Liberian politician (1898–2000)

Tamba Taylor, also spelled "Tailor," (September 1898October 2000) was a long-serving paramount chief of the Kissi people, Lofa County, Liberia. Taylor served as deputy chairman, along with several other former warlords, of the Council of State at the end of the First Liberian Civil War for 1995 to 1997.

Taylor was born on 29 September, 1898, in a Kissi family in Milimalah, Kissi Chiefdom (in present-day Foya District). His name was Tamba Lamie Kongor. He received no formal education. He later changed his name to 'Taylor', due to his profession as a tailor. He would later claim to have sewn clothes for Ethiopian emperor Haile Selassie and Ghanaian President Kwame Nkrumah.

Taylor became paramount chief in 1957. He served on various national commissions, most notably the National Unification Programme Taylor of President William Tubman. Taylor became popularly known as 'the millionaire of Lofa'. He was rumoured to have had dozens of wives and would have fathered some 200 children.

During Samuel Doe's period as leader of the People's Redemption Council ruling Liberia in the 1980s, Doe sought Taylor's support for the junta government but Taylor did not heed the call.

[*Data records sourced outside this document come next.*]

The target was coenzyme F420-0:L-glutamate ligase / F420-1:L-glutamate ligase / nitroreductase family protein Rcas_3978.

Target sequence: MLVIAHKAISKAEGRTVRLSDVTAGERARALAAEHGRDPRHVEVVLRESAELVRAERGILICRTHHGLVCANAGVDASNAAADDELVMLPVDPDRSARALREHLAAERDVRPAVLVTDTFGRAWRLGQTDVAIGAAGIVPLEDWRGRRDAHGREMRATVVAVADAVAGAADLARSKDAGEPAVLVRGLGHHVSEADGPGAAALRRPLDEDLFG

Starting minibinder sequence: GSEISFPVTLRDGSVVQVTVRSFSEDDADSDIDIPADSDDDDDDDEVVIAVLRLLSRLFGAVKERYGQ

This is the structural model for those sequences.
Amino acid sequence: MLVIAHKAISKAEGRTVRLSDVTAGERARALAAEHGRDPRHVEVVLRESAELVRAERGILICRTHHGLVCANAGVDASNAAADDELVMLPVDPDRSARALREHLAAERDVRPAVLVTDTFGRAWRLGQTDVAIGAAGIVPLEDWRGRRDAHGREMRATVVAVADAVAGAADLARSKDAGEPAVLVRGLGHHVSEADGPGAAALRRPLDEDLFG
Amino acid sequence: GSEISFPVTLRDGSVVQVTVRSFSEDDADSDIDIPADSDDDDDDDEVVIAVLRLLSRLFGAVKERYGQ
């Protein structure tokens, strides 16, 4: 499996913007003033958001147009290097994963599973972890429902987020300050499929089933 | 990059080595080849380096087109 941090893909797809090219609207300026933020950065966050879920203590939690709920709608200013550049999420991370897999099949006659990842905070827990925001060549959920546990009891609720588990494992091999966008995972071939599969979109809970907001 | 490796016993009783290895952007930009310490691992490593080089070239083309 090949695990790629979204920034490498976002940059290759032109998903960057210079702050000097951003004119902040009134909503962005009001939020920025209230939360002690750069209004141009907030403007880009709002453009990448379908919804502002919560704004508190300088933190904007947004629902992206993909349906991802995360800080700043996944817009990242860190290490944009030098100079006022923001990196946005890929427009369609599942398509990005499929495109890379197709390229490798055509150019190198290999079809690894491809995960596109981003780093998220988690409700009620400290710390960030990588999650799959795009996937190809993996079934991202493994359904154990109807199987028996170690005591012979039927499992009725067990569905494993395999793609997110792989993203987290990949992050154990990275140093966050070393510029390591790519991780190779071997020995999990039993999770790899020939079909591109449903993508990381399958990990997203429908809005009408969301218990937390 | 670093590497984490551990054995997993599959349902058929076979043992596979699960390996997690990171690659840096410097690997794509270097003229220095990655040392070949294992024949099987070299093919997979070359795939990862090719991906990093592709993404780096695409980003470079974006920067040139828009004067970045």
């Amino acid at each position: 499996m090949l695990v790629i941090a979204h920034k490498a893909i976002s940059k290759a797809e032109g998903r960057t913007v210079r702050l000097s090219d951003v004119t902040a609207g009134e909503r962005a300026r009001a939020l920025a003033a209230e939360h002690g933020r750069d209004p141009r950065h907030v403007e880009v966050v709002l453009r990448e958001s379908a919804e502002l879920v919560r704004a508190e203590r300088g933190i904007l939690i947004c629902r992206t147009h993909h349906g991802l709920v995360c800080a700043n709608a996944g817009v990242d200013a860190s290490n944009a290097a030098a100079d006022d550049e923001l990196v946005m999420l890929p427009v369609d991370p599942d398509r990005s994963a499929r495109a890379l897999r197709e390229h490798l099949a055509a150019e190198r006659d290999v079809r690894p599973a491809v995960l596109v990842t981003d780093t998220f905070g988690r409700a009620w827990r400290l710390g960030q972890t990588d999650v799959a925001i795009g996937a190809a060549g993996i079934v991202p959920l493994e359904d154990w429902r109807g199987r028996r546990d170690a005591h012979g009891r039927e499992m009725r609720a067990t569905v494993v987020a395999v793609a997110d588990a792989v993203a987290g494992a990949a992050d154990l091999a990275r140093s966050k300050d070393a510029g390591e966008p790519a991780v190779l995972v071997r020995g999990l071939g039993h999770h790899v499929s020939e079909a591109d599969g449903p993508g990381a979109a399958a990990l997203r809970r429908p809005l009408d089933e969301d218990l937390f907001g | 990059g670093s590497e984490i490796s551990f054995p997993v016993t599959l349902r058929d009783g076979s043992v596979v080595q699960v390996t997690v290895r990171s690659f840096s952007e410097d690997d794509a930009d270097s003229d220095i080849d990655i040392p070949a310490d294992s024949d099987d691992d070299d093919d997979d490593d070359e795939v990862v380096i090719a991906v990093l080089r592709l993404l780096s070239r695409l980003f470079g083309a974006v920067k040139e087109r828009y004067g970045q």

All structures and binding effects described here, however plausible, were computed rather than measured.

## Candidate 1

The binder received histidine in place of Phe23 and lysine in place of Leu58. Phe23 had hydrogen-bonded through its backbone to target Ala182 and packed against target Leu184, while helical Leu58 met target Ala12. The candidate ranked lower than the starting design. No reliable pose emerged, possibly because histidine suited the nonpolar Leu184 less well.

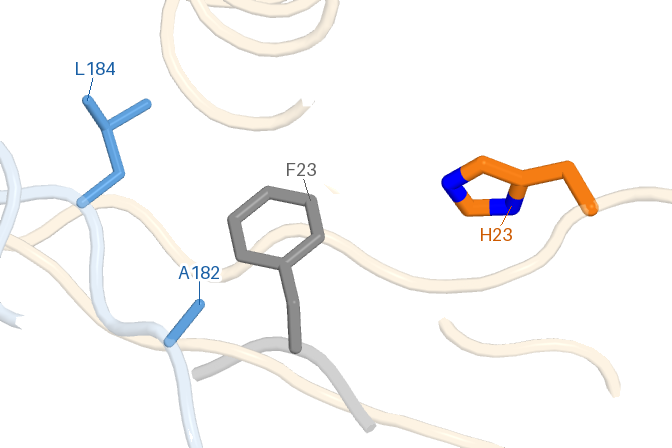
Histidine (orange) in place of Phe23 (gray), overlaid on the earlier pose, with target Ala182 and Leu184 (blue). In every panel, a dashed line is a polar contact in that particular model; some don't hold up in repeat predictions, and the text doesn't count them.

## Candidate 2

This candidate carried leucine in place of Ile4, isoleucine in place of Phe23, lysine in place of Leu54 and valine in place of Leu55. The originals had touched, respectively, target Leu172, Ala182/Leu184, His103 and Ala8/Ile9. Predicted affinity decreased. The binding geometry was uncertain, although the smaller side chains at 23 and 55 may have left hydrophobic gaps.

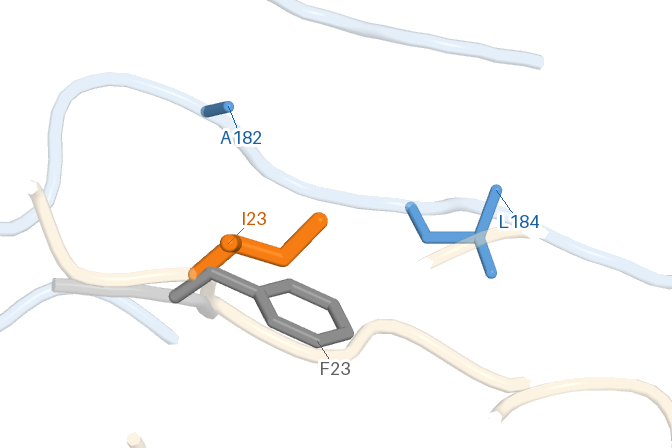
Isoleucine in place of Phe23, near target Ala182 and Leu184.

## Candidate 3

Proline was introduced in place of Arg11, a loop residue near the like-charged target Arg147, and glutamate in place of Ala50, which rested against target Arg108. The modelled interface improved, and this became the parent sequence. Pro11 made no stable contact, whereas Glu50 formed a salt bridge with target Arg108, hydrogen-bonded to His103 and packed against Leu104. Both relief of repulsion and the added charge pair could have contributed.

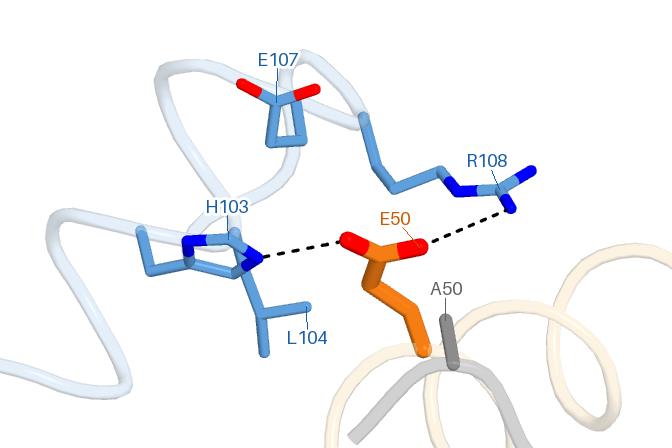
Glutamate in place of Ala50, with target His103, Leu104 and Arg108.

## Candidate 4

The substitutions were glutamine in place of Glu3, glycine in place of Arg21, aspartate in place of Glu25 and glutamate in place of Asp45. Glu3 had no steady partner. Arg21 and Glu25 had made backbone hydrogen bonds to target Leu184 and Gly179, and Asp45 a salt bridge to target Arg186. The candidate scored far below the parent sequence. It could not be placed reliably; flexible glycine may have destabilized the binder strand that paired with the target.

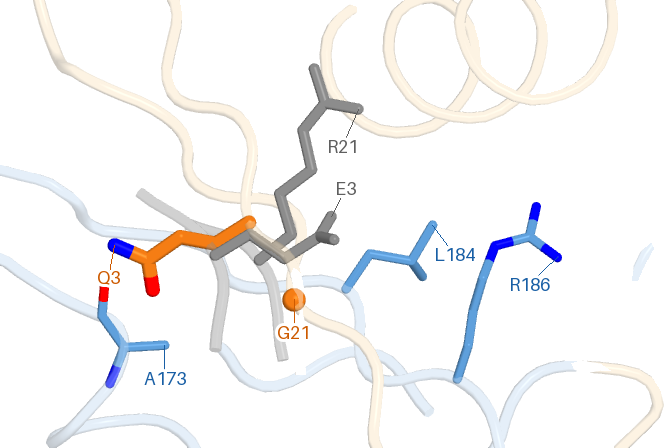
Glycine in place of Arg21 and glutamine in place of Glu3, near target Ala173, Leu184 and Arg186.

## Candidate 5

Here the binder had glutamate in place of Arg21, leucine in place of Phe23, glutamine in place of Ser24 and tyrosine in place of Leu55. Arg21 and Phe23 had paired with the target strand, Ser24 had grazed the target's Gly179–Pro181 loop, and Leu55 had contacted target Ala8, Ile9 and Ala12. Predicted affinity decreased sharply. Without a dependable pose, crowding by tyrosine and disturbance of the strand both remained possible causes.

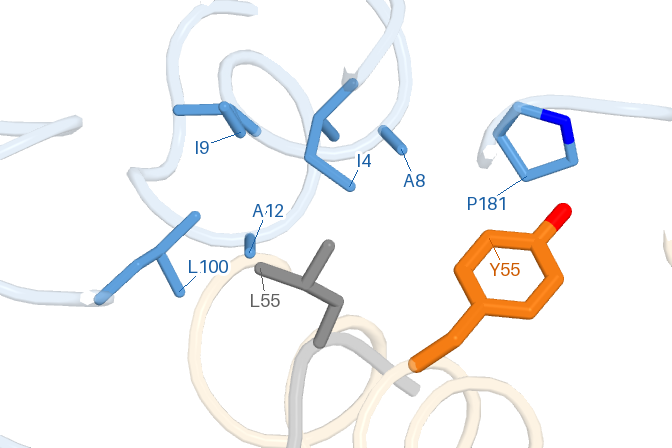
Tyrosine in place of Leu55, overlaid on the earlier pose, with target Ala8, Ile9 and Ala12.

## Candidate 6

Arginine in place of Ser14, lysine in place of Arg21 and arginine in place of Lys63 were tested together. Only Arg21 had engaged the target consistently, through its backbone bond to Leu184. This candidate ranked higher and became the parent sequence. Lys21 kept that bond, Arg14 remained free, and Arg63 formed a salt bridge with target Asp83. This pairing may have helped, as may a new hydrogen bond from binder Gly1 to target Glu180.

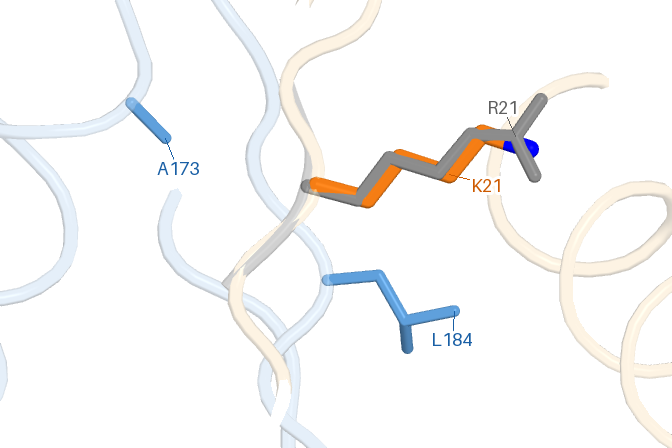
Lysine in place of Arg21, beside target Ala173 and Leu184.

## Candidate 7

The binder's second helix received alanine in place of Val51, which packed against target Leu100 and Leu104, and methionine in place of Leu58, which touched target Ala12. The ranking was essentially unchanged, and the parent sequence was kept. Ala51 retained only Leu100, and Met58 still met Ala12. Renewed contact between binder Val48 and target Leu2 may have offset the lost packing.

During the First Liberian Civil War, following the creation of the Liberian National Transitional Government, Taylor's name was proposed as a potential chairman of the Council of State (a provisional collective Presidency) by National Patriotic Front of Liberia leader Charles Taylor (no relation to Tamba Taylor). The 21 December 1994, Accra Agreements outlined that Tamba Taylor would chair a new Council of State, but the Accra Agreements were never implemented. Tamba Taylor became one of six members of the Council of State chaired by Wilton G. S. Sankawulo and installed on 1 September 1995. When the Council of State was restructured after the 1996 Abuja Accords, Tamba Taylor retained his seat on the council. However, Tamba Taylor's participation on the Council of State was largely symbolic; in practice he was often excluded from proceedings or unable to follow the conversations due to language barriers.

Taylor died in October 2000. He was succeeded as paramount chief by his son Momo S. Taylor. A community hall in Foya District, the Tamba Lamie Taylor Council, is named after Taylor.